--- EXERCISE AIM ---
Keep only the lines of the material below that contain the word "bridge". Copy those lines.

******

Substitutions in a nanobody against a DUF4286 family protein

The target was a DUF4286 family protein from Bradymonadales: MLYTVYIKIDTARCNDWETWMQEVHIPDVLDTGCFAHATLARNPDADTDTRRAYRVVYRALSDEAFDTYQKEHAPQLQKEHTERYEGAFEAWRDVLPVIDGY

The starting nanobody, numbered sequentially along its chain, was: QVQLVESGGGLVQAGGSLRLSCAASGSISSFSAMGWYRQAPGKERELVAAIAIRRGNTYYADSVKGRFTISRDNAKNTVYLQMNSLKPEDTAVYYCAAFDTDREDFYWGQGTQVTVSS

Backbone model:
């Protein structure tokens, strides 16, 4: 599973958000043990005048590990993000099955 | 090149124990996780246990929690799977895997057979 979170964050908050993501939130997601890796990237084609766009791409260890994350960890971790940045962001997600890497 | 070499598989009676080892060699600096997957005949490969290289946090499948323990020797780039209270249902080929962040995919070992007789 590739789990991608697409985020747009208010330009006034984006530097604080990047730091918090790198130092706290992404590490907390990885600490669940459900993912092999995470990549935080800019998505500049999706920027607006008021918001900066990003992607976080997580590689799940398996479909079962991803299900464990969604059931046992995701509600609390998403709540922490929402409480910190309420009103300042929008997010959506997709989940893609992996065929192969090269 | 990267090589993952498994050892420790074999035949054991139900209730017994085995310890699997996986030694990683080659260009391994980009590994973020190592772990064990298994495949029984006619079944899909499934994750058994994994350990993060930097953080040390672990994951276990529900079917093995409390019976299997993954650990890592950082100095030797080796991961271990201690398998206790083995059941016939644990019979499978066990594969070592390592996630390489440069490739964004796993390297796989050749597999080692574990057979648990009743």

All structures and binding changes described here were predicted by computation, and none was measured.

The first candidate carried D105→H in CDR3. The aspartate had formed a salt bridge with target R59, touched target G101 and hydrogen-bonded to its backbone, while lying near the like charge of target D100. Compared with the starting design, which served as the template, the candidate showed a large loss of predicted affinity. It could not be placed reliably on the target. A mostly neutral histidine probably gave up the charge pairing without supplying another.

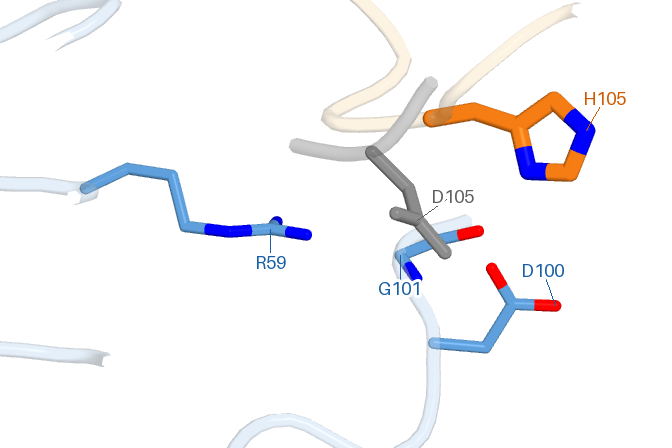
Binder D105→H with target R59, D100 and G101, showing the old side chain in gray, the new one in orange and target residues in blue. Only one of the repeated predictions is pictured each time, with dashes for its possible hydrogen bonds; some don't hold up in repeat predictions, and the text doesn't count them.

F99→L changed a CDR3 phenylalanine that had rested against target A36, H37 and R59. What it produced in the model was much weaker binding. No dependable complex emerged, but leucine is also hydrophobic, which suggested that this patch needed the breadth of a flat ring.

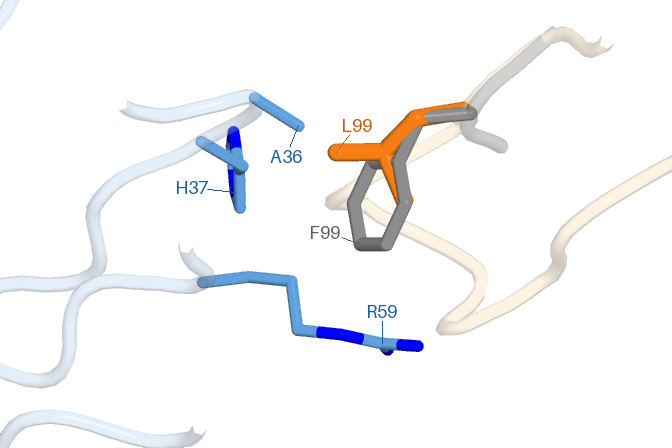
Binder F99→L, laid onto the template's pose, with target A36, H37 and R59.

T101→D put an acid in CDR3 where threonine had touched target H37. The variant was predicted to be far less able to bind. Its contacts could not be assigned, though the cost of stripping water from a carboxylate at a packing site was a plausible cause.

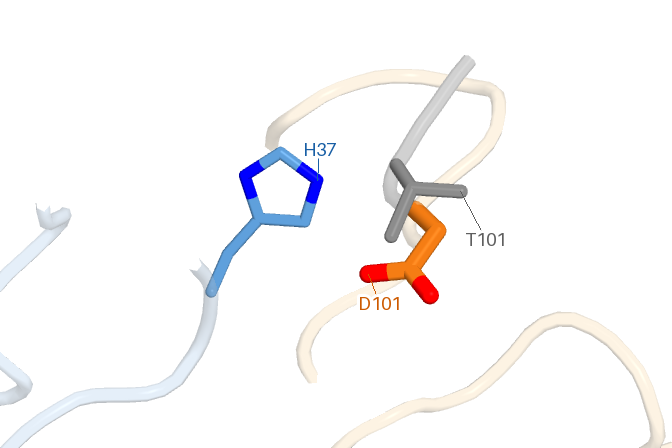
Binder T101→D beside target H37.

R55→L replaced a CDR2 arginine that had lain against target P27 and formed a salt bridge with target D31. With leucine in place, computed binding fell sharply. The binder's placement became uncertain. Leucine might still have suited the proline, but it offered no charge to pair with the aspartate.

******

--- PROBLEM SOLUTION ---
The first candidate carried D105→H in CDR3. The aspartate had formed a salt bridge with target R59, touched target G101 and hydrogen-bonded to its backbone, while lying near the like charge of target D100. Compared with the starting design, which served as the template, the candidate showed a large loss of predicted affinity. It could not be placed reliably on the target. A mostly neutral histidine probably gave up the charge pairing without supplying another.
R55→L replaced a CDR2 arginine that had lain against target P27 and formed a salt bridge with target D31. With leucine in place, computed binding fell sharply. The binder's placement became uncertain. Leucine might still have suited the proline, but it offered no charge to pair with the aspartate.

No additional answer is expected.